**Directions for this task:**
Pick every line with "text" from the material below.

**Provided records:**

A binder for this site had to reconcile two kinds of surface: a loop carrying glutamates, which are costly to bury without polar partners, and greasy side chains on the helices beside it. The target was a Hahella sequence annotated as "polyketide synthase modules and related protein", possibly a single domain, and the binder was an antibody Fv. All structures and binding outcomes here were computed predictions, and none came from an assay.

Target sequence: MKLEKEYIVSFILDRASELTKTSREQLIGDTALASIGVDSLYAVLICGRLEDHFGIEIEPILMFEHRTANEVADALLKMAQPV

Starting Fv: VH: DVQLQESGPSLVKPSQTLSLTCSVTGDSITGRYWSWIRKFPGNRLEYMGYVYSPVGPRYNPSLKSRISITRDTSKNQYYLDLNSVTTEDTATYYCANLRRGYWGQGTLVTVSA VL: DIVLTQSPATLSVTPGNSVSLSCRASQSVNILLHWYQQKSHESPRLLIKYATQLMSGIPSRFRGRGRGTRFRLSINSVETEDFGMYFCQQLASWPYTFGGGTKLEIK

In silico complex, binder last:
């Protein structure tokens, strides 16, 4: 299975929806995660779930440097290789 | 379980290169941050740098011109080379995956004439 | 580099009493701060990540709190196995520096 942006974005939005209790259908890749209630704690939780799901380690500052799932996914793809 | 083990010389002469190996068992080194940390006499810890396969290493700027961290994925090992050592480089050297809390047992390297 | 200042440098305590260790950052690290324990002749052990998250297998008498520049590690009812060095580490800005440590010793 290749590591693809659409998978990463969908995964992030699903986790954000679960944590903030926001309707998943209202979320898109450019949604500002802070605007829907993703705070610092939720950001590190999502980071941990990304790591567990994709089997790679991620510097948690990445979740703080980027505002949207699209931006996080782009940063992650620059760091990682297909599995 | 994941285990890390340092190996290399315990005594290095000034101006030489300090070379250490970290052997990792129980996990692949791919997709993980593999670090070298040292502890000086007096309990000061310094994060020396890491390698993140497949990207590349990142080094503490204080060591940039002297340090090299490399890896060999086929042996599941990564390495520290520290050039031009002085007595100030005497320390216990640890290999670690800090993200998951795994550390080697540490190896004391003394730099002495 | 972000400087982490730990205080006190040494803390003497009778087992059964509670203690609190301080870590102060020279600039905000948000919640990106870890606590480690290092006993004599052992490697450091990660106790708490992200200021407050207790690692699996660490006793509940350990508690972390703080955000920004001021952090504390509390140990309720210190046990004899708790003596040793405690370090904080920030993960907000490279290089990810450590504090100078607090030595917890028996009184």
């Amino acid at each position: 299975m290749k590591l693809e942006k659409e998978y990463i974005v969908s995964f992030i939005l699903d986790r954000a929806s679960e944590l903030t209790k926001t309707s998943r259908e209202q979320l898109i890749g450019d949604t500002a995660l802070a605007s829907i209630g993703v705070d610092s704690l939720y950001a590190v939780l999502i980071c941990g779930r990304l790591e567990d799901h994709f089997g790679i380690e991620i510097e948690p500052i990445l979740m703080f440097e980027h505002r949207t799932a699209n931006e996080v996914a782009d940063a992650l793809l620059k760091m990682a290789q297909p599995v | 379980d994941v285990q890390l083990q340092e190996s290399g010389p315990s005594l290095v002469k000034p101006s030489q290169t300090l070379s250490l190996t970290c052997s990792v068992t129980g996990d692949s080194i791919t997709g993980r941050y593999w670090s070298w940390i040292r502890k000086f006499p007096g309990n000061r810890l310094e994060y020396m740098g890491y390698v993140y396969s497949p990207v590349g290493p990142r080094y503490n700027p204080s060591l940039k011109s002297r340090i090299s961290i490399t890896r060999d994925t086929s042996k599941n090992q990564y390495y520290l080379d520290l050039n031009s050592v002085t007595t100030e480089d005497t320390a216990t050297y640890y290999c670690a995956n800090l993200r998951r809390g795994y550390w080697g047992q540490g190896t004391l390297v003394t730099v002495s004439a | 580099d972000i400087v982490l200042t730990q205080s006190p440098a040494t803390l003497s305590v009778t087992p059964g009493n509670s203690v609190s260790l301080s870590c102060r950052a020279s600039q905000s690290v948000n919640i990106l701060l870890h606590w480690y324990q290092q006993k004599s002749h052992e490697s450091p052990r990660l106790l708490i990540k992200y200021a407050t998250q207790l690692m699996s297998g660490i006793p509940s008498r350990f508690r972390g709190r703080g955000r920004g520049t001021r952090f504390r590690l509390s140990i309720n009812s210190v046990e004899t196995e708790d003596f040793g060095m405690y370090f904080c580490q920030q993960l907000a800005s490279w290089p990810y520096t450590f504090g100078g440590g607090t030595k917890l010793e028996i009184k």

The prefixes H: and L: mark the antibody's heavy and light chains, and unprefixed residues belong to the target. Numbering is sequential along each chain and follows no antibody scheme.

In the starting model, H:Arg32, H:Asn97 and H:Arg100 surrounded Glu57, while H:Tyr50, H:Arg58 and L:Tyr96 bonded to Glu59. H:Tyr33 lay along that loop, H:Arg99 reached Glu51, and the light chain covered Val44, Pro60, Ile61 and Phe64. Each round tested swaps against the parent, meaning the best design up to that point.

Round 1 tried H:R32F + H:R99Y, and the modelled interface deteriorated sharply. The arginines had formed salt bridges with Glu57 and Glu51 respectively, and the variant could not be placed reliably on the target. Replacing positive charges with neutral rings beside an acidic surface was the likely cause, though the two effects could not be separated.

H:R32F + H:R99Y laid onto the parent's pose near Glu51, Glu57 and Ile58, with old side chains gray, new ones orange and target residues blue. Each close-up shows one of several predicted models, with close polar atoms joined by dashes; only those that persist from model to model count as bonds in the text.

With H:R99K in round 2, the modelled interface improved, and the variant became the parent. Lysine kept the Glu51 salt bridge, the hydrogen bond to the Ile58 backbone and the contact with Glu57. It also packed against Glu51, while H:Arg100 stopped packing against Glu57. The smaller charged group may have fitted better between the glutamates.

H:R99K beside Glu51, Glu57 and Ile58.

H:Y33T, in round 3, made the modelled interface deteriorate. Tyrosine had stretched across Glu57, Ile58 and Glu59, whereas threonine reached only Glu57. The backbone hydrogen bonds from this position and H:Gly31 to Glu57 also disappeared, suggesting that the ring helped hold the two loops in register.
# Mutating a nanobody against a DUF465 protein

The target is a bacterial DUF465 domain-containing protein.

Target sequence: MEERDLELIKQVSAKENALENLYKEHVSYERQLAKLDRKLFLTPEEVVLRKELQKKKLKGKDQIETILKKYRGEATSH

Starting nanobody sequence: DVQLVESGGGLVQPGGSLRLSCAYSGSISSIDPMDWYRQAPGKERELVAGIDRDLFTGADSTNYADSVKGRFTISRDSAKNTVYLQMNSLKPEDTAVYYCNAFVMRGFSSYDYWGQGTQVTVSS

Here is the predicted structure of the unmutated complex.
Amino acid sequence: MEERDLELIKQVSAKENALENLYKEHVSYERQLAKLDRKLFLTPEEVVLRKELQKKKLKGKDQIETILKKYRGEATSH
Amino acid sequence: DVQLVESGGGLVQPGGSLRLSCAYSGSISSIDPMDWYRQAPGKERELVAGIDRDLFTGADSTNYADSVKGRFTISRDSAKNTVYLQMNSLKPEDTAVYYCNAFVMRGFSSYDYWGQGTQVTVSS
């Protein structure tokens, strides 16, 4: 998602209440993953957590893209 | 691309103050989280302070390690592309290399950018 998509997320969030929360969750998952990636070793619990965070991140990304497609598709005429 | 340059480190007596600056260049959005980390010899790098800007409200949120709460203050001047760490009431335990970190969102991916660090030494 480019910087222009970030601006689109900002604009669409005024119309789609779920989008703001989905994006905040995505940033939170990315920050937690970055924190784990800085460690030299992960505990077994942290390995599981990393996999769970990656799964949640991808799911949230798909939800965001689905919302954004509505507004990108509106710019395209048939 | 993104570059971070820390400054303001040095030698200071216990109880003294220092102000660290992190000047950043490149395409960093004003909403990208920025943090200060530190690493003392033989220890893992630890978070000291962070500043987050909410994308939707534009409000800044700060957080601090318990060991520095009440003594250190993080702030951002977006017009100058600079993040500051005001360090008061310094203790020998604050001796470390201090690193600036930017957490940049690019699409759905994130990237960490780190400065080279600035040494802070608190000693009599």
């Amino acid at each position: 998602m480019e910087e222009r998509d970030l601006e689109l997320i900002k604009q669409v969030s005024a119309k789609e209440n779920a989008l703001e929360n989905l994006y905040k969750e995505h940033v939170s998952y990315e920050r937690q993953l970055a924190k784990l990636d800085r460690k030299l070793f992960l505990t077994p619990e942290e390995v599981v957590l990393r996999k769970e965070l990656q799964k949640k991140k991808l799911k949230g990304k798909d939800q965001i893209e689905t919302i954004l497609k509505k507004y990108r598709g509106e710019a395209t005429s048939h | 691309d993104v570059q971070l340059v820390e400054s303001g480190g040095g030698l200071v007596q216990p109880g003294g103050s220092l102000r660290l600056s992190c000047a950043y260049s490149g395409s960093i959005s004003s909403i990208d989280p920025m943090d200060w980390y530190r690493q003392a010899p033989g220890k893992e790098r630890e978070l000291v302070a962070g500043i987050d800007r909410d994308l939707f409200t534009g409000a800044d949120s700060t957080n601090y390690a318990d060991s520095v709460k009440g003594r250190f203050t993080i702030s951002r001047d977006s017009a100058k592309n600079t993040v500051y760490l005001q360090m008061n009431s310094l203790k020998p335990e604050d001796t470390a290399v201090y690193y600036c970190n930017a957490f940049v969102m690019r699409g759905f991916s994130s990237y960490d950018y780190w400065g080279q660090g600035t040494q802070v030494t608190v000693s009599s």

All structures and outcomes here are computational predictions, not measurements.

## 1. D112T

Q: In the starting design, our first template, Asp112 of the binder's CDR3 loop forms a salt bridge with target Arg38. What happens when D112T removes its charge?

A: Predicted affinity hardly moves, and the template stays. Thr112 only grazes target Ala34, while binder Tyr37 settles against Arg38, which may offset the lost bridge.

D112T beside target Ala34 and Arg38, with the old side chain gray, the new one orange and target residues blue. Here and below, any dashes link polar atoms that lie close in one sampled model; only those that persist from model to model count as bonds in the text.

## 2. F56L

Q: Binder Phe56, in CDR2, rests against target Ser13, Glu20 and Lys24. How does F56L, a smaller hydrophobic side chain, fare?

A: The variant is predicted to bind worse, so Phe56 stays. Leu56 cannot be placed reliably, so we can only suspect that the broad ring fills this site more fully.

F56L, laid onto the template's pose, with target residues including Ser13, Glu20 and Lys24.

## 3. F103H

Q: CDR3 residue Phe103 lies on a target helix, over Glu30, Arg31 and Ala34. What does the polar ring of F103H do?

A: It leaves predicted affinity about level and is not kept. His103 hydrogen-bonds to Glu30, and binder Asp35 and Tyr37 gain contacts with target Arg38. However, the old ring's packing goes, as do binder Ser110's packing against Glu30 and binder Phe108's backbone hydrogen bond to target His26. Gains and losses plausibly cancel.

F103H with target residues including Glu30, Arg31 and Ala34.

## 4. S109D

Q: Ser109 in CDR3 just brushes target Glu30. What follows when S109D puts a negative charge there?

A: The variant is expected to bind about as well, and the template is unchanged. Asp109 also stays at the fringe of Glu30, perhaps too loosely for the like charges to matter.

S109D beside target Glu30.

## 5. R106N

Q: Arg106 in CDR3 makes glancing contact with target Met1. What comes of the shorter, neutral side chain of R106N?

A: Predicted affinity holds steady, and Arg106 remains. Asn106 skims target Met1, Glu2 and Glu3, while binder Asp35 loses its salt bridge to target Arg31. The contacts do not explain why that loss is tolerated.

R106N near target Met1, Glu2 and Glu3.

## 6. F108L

**Solution to this problem:**
H:R32F + H:R99Y laid onto the parent's pose near Glu51, Glu57 and Ile58, with old side chains gray, new ones orange and target residues blue. Each close-up shows one of several predicted models, with close polar atoms joined by dashes; only those that persist from model to model count as bonds in the text.
D112T beside target Ala34 and Arg38, with the old side chain gray, the new one orange and target residues blue. Here and below, any dashes link polar atoms that lie close in one sampled model; only those that persist from model to model count as bonds in the text.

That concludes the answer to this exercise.